§ Exercise instructions: What is needed is an exact retyping of the records below, from the first line through the line that contains "In silico complex, binder".

(Data entries)

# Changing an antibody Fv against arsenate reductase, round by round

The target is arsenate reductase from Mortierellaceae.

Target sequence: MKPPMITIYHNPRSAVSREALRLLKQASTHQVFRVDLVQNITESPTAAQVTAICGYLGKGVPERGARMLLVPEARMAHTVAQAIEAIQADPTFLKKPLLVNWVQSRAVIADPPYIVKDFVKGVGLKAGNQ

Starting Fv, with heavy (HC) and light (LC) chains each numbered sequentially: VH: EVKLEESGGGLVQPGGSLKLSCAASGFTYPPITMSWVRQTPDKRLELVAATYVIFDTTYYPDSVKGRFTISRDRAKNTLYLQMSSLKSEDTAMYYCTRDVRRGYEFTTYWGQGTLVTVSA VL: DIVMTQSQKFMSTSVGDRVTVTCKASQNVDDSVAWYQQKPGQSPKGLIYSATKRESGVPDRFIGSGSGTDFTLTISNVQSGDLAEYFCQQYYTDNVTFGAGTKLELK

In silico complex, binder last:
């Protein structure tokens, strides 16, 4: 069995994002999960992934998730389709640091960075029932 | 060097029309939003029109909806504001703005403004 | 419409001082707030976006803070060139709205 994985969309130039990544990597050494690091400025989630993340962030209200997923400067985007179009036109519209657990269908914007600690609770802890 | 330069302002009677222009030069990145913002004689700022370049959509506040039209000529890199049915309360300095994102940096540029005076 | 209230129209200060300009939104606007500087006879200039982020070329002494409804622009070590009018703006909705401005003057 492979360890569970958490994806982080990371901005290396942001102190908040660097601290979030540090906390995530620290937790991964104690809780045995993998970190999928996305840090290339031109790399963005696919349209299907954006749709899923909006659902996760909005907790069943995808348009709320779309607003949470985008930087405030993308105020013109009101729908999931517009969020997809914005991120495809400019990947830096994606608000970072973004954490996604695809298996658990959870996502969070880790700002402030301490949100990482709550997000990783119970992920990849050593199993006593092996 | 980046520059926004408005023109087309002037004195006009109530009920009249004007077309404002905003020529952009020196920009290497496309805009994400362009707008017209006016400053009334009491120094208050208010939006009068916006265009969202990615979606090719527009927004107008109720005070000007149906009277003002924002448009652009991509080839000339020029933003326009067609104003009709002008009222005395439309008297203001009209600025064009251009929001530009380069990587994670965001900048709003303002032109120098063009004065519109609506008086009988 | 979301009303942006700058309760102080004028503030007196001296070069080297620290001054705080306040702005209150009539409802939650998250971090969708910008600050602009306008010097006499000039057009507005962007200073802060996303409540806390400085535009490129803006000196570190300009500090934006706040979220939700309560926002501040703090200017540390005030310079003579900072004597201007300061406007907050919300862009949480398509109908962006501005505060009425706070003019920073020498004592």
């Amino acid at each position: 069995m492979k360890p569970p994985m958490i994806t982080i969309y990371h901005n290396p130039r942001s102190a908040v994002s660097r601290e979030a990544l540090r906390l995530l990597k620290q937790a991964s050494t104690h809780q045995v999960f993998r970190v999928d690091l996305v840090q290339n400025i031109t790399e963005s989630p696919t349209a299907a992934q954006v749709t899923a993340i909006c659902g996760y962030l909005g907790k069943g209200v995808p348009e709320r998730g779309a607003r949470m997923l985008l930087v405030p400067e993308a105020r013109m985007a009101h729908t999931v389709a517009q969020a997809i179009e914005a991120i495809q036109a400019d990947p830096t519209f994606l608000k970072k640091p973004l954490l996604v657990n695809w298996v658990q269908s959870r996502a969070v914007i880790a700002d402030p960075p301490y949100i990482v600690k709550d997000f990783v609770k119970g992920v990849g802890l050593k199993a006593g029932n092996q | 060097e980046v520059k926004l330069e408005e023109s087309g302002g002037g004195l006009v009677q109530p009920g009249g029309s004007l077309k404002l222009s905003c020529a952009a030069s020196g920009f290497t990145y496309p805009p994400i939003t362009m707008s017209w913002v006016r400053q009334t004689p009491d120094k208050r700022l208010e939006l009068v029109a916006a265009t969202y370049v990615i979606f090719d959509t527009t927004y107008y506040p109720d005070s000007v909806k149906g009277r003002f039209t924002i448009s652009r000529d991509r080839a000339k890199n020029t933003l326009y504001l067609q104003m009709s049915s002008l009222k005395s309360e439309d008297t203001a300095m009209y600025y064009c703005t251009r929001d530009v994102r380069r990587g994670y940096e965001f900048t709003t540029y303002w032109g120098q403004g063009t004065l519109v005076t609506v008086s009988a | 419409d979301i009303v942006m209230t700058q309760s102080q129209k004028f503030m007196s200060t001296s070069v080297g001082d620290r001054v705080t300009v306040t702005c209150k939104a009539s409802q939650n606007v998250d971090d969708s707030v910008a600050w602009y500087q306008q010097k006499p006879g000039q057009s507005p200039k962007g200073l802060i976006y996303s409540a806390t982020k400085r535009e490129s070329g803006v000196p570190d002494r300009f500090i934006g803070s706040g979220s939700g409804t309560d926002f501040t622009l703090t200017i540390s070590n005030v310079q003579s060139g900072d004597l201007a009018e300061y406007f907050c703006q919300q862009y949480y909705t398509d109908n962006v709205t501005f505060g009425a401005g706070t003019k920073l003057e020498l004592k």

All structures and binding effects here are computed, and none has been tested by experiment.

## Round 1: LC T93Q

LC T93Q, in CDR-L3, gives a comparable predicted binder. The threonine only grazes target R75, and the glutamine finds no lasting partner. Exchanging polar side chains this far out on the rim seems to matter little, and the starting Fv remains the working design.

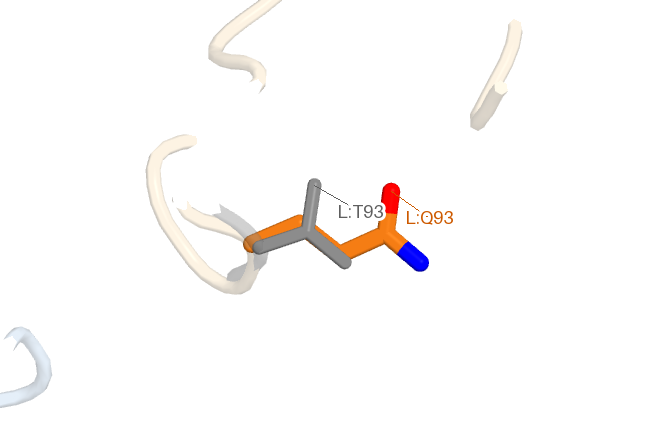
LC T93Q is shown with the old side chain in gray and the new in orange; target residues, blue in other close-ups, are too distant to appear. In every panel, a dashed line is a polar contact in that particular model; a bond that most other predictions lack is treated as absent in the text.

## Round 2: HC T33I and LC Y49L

§ Response:
# Changing an antibody Fv against arsenate reductase, round by round

The target is arsenate reductase from Mortierellaceae.

Target sequence: MKPPMITIYHNPRSAVSREALRLLKQASTHQVFRVDLVQNITESPTAAQVTAICGYLGKGVPERGARMLLVPEARMAHTVAQAIEAIQADPTFLKKPLLVNWVQSRAVIADPPYIVKDFVKGVGLKAGNQ

Starting Fv, with heavy (HC) and light (LC) chains each numbered sequentially: VH: EVKLEESGGGLVQPGGSLKLSCAASGFTYPPITMSWVRQTPDKRLELVAATYVIFDTTYYPDSVKGRFTISRDRAKNTLYLQMSSLKSEDTAMYYCTRDVRRGYEFTTYWGQGTLVTVSA VL: DIVMTQSQKFMSTSVGDRVTVTCKASQNVDDSVAWYQQKPGQSPKGLIYSATKRESGVPDRFIGSGSGTDFTLTISNVQSGDLAEYFCQQYYTDNVTFGAGTKLELK

In silico complex, binder last:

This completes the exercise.